This dichotomous approach resulted in the creation of new terms such as specific pathogen resistant (SPR) stocks and specific pathogen tolerant (SPT) stocks that led to confusion in the shrimp industry regarding the meaning, relationship and significance of these new terms with respect to SPF.  While mistaken perceptions of SPF and SPR have long been recognized, the paramount need for SPF domesticated shrimp stocks and SPF as a novel and emerging technology that will support sustainable shrimp aquaculture were emphasized during the Global Conference on Aquaculture 2010.
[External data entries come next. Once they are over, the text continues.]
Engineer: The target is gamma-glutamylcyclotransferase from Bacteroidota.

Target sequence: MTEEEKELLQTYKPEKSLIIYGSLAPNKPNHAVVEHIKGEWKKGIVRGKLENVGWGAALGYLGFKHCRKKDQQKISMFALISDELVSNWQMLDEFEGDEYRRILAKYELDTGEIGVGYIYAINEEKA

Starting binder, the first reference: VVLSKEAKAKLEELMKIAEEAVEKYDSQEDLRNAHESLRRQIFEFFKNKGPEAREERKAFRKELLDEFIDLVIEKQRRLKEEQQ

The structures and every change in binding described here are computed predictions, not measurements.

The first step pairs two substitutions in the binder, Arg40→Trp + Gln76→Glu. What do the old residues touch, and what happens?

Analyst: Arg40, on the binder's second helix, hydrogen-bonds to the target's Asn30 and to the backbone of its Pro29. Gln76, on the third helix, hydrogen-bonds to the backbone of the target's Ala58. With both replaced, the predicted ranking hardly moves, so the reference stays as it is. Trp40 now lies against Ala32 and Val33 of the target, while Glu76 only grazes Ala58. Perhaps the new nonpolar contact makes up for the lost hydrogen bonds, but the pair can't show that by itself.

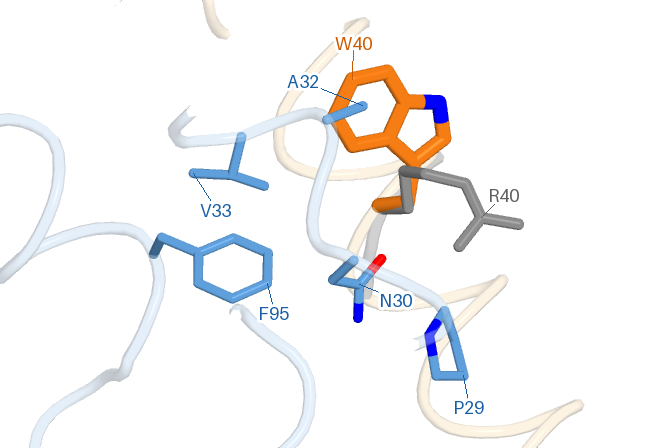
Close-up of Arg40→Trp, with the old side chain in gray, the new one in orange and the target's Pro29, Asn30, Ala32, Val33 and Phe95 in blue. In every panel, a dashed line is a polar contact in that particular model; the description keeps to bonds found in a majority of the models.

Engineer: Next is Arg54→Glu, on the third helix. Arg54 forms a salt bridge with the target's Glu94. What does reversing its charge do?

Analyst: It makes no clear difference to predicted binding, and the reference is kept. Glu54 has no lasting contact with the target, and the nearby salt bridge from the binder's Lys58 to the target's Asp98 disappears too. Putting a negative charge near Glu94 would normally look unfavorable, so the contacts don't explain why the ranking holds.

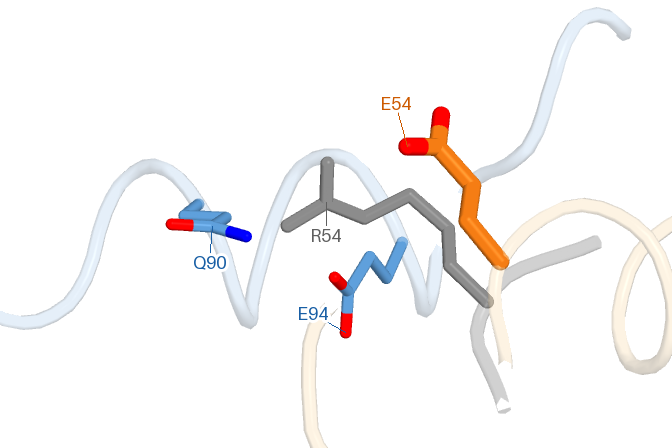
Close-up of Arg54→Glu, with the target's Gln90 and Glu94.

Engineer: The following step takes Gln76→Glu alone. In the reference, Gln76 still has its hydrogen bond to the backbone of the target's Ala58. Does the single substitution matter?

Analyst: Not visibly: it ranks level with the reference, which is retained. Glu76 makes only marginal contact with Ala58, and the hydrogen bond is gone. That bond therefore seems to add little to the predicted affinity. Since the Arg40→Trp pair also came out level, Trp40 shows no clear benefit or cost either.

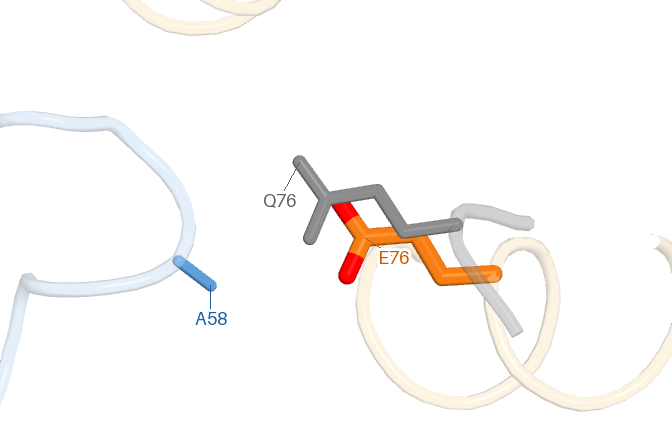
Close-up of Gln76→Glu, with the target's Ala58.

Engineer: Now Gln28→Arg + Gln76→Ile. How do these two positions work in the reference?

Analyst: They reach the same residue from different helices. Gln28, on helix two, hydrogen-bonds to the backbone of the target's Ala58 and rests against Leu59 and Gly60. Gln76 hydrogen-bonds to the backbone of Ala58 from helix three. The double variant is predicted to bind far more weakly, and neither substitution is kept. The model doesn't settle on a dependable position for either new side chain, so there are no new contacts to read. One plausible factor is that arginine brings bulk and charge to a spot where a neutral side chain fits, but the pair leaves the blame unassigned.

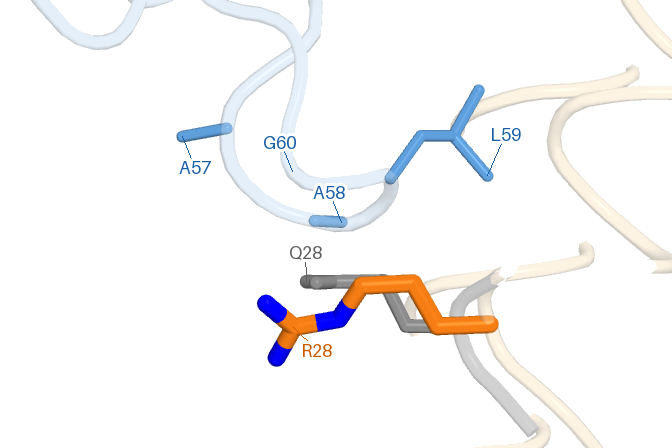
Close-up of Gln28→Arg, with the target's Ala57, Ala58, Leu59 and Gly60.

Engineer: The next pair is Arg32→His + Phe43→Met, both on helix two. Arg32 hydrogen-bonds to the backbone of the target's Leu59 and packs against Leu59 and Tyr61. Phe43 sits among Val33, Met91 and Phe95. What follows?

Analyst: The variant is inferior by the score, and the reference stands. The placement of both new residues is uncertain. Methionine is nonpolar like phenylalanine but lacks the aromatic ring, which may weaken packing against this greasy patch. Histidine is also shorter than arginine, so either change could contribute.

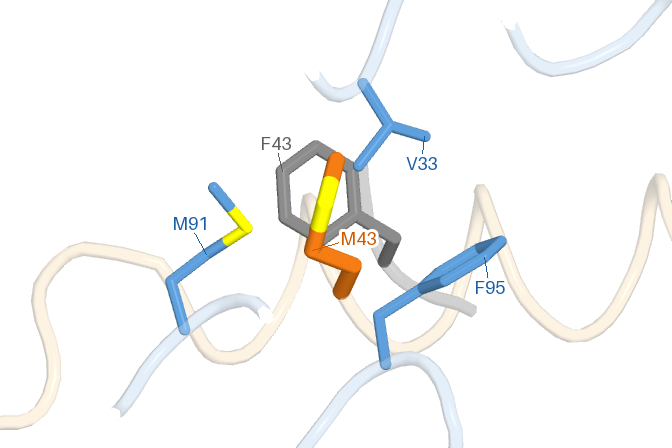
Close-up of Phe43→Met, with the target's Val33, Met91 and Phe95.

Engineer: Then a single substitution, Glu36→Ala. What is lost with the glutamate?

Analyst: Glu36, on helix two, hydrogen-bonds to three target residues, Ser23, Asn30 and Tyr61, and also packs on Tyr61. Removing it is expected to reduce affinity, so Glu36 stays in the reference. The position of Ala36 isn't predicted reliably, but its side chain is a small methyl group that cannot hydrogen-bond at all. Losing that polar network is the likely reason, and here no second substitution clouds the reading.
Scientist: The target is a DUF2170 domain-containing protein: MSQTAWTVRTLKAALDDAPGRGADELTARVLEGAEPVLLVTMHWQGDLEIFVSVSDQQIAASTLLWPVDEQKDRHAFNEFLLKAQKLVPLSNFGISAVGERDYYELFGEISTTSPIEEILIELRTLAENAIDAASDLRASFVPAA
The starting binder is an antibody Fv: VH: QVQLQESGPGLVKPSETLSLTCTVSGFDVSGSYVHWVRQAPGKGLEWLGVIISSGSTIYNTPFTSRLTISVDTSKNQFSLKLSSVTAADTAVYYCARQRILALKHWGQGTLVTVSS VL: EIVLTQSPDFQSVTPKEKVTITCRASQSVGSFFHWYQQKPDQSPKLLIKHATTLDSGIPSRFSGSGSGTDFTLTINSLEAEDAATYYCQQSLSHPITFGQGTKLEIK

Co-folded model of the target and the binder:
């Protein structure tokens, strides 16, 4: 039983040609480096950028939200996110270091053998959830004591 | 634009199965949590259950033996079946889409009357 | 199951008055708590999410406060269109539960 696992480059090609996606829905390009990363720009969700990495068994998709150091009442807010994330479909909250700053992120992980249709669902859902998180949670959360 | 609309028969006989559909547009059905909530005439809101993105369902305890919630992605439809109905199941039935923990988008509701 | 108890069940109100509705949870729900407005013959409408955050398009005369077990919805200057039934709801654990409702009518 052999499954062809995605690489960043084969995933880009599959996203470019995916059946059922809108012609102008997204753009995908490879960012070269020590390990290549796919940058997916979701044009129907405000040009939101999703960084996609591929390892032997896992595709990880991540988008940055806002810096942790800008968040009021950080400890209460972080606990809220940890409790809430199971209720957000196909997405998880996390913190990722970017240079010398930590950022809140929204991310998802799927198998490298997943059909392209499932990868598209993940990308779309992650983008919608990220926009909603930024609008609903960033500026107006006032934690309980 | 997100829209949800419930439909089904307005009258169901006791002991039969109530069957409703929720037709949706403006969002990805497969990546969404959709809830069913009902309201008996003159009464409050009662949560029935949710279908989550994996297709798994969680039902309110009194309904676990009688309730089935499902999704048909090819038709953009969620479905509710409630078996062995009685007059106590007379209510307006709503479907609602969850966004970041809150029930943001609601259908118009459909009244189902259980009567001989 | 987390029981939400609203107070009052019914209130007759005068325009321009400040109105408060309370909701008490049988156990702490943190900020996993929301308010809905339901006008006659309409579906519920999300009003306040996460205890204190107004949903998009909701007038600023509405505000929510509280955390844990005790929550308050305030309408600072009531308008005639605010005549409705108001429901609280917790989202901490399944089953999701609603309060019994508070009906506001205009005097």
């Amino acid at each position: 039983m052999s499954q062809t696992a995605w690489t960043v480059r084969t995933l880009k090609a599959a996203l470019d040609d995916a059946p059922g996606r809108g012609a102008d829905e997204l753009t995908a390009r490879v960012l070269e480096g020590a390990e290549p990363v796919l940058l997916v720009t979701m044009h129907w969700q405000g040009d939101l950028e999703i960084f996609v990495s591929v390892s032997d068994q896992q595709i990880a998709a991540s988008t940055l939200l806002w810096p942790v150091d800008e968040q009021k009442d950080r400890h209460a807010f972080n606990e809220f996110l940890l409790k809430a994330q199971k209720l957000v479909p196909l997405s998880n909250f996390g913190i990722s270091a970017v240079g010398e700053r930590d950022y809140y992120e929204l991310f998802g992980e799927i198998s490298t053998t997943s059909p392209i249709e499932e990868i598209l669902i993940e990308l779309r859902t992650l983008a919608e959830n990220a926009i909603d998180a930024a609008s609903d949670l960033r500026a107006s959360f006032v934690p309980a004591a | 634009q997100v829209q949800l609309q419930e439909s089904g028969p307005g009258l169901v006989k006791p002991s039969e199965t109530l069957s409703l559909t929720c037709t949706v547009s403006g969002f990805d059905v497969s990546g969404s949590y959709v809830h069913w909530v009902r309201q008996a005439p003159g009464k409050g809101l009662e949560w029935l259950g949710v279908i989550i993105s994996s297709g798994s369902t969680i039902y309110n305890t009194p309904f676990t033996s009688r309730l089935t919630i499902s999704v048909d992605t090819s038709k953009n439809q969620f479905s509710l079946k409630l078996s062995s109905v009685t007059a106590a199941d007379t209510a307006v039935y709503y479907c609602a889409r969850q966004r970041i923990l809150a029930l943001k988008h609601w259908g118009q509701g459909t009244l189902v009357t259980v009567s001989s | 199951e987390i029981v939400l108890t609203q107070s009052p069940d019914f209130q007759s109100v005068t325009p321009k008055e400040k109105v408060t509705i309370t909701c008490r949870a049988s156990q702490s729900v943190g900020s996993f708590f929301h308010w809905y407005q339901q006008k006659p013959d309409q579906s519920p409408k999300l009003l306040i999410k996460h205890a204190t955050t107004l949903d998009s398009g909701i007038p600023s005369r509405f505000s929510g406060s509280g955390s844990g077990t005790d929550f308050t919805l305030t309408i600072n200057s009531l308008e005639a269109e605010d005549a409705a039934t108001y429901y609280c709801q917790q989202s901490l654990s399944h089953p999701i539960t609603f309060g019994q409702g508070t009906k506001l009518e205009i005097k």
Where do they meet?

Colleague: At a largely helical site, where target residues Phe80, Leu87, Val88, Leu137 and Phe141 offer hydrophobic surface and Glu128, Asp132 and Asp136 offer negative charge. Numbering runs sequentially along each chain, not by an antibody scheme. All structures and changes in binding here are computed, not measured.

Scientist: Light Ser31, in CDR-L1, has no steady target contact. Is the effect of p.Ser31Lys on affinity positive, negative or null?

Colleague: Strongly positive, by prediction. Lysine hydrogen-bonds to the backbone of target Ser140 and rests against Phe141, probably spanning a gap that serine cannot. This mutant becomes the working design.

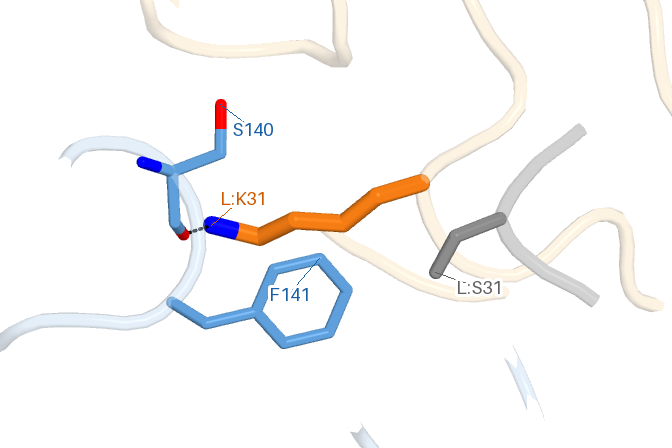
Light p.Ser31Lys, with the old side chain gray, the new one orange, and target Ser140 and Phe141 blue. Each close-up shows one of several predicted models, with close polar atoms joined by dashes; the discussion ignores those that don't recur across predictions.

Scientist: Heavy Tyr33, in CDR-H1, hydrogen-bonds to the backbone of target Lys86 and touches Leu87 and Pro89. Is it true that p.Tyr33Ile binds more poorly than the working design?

The objective of this position paper is to clarify these concepts and terminologies and to reconfirm the importance and the benefits of developing and maintaining domesticated, healthy, shrimp stocks that are effectively free from major pathogens and make shrimp farming more profitable and sustainable.  This paper reflects the outcome of an expert meeting convened by the Food and Agriculture Organization of the United Nations (FAO) in Bangkok, Thailand (May 26 to 28, 2016).  The authors would like to acknowledge the Food and Agriculture Organization of the United Nations for supporting the expert group meeting that paved the way for deliberations and consensus on the subject of SPF shrimp in aquaculture.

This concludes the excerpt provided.